Fey Steeds and Faery Riders

 Dryad's Saddle or Pheasant's back mushroom
 (Polyporus squamosus)
In early summer, one goes off into the forest in search of orchids and sometimes encounters fetching fungi instead.  It's a treat to find such arty structures, and they pop out of the woodwork around the same time as morels do, sometimes growing quite large - well over a foot across.  This one was growing out of an elm stump along the trail into the deep woods, and it could be seen from quite a distance because of its tawny ochery coloring.

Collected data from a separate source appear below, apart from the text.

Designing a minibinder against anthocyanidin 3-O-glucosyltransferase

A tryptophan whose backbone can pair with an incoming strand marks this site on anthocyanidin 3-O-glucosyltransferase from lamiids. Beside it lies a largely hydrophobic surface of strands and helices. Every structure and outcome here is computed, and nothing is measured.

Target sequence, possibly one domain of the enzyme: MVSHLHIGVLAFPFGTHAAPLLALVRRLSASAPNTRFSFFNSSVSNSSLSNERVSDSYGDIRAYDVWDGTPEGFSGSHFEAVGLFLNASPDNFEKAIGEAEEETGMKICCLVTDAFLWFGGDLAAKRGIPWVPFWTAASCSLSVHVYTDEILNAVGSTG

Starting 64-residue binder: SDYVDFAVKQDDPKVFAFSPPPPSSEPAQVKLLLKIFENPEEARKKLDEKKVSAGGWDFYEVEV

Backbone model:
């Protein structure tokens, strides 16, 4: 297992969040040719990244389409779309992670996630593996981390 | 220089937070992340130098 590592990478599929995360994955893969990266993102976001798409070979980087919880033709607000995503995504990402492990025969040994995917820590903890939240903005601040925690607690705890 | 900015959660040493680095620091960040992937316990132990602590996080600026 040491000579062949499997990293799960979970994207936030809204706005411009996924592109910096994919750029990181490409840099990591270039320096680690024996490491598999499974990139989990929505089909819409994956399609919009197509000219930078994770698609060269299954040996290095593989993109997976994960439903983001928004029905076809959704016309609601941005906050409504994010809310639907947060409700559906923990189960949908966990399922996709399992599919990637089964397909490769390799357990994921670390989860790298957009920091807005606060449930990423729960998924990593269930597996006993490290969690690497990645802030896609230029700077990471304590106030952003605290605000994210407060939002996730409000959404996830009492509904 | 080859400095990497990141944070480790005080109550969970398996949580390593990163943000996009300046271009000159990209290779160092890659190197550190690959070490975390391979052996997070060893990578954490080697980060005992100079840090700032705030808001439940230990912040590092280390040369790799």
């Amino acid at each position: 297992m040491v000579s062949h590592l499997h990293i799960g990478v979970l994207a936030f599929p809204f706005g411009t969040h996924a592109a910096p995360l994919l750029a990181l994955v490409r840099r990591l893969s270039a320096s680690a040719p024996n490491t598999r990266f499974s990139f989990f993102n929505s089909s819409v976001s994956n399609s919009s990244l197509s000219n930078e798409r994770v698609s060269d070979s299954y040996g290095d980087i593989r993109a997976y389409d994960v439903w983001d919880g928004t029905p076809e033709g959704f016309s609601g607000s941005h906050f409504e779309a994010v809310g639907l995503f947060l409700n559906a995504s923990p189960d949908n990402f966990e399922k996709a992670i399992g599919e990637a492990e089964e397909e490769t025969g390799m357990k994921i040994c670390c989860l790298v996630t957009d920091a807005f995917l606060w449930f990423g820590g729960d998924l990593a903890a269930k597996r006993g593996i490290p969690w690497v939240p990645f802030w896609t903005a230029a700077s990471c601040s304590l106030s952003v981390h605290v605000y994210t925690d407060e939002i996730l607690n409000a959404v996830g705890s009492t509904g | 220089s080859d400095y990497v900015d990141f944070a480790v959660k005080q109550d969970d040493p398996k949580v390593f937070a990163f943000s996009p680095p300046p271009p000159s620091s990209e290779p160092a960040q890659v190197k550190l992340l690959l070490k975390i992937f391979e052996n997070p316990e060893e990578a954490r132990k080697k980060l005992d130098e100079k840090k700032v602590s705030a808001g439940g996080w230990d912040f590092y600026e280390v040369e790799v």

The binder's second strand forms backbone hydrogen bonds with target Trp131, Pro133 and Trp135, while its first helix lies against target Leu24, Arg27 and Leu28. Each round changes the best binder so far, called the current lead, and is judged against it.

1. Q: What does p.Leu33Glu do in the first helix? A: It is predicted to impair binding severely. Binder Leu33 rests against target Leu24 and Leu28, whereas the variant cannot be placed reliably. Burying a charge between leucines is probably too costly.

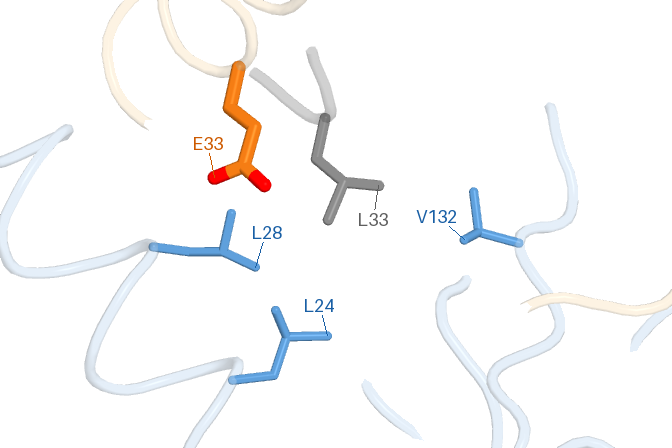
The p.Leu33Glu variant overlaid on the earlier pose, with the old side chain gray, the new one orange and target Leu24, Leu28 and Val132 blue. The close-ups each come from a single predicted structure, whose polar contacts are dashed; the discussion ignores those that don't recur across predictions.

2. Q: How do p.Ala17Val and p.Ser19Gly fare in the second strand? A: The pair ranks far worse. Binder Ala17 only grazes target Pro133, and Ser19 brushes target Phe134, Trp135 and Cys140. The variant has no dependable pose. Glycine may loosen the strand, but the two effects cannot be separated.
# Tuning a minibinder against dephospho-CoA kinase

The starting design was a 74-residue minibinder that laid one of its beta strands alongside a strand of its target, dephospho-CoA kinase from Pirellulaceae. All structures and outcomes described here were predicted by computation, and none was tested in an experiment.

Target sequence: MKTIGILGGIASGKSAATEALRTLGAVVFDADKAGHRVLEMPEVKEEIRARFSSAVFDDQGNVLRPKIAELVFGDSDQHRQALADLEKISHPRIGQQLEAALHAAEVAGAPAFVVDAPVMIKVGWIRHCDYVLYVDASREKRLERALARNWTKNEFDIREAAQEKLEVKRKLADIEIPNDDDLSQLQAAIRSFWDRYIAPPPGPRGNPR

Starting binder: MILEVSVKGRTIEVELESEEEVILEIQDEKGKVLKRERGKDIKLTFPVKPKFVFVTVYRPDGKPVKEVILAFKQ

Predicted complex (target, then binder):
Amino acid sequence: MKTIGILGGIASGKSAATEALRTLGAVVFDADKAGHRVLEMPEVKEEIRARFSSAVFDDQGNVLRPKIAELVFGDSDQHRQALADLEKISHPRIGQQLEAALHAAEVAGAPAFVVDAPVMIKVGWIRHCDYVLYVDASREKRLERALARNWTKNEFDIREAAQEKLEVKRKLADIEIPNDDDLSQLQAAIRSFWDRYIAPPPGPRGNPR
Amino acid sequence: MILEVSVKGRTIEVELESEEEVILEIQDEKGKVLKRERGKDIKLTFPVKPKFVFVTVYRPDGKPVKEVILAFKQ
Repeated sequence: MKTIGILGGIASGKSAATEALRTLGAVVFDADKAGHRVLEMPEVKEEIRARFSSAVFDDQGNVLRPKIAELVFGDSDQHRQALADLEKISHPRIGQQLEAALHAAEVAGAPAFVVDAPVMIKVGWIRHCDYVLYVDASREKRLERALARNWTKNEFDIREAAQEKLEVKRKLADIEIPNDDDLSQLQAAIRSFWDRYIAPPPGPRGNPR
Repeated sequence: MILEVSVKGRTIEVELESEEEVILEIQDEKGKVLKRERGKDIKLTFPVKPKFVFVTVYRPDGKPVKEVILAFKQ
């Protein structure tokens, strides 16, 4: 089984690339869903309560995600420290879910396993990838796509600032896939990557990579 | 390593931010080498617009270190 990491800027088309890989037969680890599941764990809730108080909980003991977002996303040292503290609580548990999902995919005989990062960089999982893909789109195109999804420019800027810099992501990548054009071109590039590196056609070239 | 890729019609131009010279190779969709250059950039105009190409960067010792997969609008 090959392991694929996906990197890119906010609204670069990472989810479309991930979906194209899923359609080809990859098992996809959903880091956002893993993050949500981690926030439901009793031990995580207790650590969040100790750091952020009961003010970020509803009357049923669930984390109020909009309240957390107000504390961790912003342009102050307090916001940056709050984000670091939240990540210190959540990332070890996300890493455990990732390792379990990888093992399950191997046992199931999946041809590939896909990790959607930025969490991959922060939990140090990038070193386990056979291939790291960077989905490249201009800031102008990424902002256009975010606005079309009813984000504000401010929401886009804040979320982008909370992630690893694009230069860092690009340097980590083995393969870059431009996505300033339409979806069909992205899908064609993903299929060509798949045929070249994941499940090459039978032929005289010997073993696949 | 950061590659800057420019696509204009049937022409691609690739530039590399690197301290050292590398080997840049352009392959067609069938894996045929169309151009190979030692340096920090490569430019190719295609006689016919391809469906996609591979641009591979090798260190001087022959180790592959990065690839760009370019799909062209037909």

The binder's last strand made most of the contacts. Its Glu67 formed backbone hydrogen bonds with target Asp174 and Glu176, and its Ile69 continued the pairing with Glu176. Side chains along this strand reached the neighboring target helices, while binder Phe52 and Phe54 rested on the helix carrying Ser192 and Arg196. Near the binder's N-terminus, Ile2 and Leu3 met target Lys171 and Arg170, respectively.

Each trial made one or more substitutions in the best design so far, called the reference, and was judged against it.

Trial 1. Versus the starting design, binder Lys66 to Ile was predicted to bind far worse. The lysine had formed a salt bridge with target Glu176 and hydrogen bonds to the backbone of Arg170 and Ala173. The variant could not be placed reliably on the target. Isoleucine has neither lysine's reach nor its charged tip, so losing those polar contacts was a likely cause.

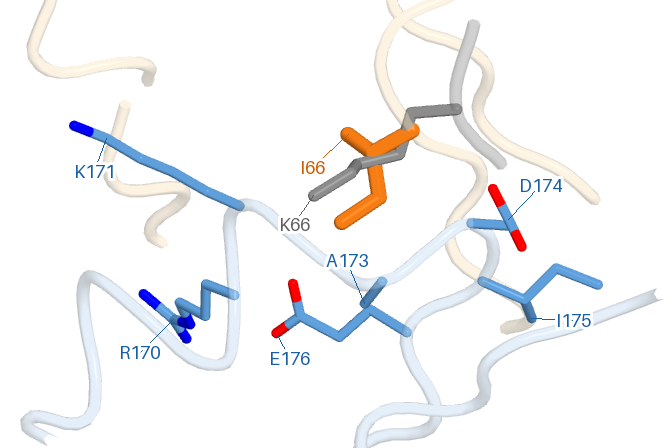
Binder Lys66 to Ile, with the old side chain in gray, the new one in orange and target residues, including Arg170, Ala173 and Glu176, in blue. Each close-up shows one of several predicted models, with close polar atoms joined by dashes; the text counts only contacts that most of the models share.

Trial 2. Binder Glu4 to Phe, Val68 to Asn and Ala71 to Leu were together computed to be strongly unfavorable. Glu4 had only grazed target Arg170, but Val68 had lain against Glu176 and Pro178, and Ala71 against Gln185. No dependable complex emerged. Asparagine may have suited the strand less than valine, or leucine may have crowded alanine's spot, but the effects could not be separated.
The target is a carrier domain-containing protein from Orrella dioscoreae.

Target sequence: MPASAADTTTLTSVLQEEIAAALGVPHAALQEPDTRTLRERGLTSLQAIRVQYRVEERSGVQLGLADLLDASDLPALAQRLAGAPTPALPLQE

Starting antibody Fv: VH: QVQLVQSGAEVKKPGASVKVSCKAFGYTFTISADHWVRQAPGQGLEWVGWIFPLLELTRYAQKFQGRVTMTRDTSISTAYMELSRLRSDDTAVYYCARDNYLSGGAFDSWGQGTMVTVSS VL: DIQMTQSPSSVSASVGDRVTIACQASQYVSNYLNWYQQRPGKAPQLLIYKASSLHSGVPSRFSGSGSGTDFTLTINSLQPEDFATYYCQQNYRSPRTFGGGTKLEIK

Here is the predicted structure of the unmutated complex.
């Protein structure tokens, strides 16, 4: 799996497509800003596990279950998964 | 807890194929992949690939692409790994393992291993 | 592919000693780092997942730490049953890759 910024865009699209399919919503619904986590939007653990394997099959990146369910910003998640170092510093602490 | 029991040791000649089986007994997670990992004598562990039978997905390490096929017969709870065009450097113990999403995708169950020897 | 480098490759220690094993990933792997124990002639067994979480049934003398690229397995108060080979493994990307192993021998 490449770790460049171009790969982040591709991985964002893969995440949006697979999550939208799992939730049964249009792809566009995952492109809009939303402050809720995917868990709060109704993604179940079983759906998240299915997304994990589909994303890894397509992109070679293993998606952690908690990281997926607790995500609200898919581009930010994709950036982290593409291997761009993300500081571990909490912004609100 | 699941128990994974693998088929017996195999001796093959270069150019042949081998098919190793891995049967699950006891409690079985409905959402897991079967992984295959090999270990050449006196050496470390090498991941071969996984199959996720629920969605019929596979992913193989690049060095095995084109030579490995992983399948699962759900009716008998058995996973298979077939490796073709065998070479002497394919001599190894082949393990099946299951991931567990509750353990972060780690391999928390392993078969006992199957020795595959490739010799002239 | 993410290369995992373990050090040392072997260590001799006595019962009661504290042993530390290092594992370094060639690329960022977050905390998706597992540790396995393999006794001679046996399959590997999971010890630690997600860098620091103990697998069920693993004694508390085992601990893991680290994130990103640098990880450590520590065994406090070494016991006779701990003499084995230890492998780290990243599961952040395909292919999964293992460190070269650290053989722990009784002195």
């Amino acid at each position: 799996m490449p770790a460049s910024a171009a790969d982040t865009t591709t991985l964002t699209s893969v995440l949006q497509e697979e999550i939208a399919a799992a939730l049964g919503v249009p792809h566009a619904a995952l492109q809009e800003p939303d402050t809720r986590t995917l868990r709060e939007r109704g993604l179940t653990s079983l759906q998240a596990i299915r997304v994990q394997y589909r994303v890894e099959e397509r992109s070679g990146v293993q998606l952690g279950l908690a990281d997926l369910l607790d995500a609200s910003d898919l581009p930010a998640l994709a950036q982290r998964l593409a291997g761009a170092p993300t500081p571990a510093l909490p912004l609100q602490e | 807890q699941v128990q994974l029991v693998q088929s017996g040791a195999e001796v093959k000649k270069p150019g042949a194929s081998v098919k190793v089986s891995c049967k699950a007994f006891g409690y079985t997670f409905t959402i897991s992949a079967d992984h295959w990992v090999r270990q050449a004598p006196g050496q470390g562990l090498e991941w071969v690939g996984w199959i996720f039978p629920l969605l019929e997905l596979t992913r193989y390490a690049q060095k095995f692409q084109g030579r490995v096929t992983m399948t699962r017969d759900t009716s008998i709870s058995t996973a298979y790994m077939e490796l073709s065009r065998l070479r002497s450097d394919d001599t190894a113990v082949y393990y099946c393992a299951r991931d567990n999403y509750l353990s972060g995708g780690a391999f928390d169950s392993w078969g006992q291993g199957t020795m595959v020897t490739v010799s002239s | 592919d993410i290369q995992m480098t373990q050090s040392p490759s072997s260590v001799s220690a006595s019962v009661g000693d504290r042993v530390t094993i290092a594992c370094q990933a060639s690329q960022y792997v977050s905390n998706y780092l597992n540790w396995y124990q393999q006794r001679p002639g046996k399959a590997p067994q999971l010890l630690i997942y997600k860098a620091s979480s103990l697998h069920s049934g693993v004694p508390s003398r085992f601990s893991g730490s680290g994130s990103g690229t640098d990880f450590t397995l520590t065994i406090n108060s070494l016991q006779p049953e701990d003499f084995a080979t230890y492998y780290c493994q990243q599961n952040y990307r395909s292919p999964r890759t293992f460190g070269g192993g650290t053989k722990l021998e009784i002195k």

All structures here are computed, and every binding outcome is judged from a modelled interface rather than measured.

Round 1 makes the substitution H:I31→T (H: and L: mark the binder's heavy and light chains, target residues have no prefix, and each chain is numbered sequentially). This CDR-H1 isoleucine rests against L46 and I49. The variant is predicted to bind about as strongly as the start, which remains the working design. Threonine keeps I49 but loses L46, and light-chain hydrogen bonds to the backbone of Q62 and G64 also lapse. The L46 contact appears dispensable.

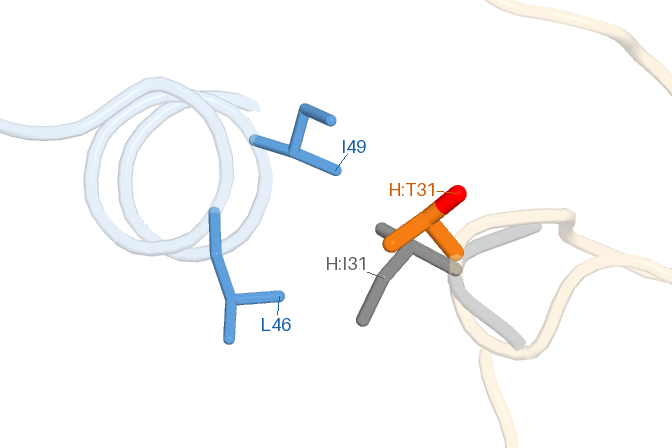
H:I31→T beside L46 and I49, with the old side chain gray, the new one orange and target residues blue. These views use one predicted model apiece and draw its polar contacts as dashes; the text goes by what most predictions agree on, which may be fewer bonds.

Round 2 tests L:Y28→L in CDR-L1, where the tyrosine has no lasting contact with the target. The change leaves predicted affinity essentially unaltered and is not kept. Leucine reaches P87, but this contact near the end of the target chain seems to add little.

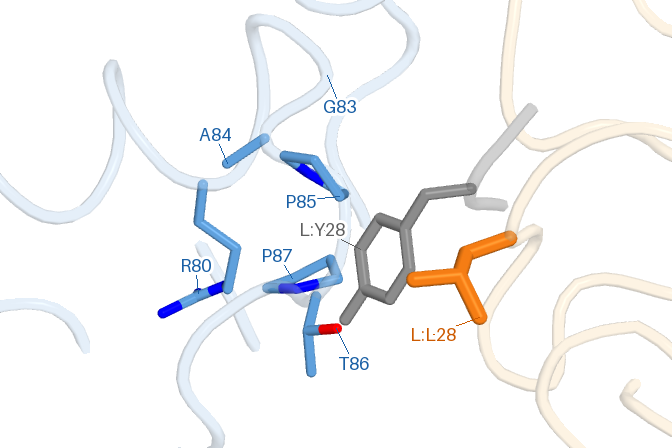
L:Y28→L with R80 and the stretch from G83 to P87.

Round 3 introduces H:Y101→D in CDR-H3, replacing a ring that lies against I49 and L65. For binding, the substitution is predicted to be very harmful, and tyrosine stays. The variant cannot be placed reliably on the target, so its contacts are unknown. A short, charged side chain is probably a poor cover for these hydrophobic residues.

The mushrooms are a species of bracket fungus, and their common name derives from European mythological tradition which held that the fey woodland beings called dryads found the growths comfortable and liked to ride them.  Do the saddles develop legs and canter off with their tiny riders when nobody is looking?  As for the second name, they do look rather like the mottled feathering on a pheasant's back.

Tough in their maturity (rather like me, I suppose), the "saddles" are deliciously edible when young and tender, and they smell rather like watermelons and apparently taste like them when raw.  I haven't tried doing it, but apparently one can make a lovely stiff creamy thick paper out of the fibers.  Since all the specimens located so far are old and stringy, I haven't tried eating them - I simply like them for their shape (kind of like the starship Enterprise), their vivid earthy hues, and the fact that they show up like technicolor balloons on stumps and among fallen trees.  They are such bright little creatures, and on a dully rainy day, they light up the woods like lighted candles.

4 comments:

Kameshwari said...

Enchanting! I will have to keep my eyes open for such sprites
!

sarah said...

I always admire people who have the courage to eat wild mushrooms!

Rowan said...

I always enjoy finding the various kinds of fungi though I associate them with Autumn really. These are beautiful and I love their name. If it's a European name they must presumably grow over here as well so I shall look out for them.

Guy said...

Hi Cate

The markings on this mushroom are lovely.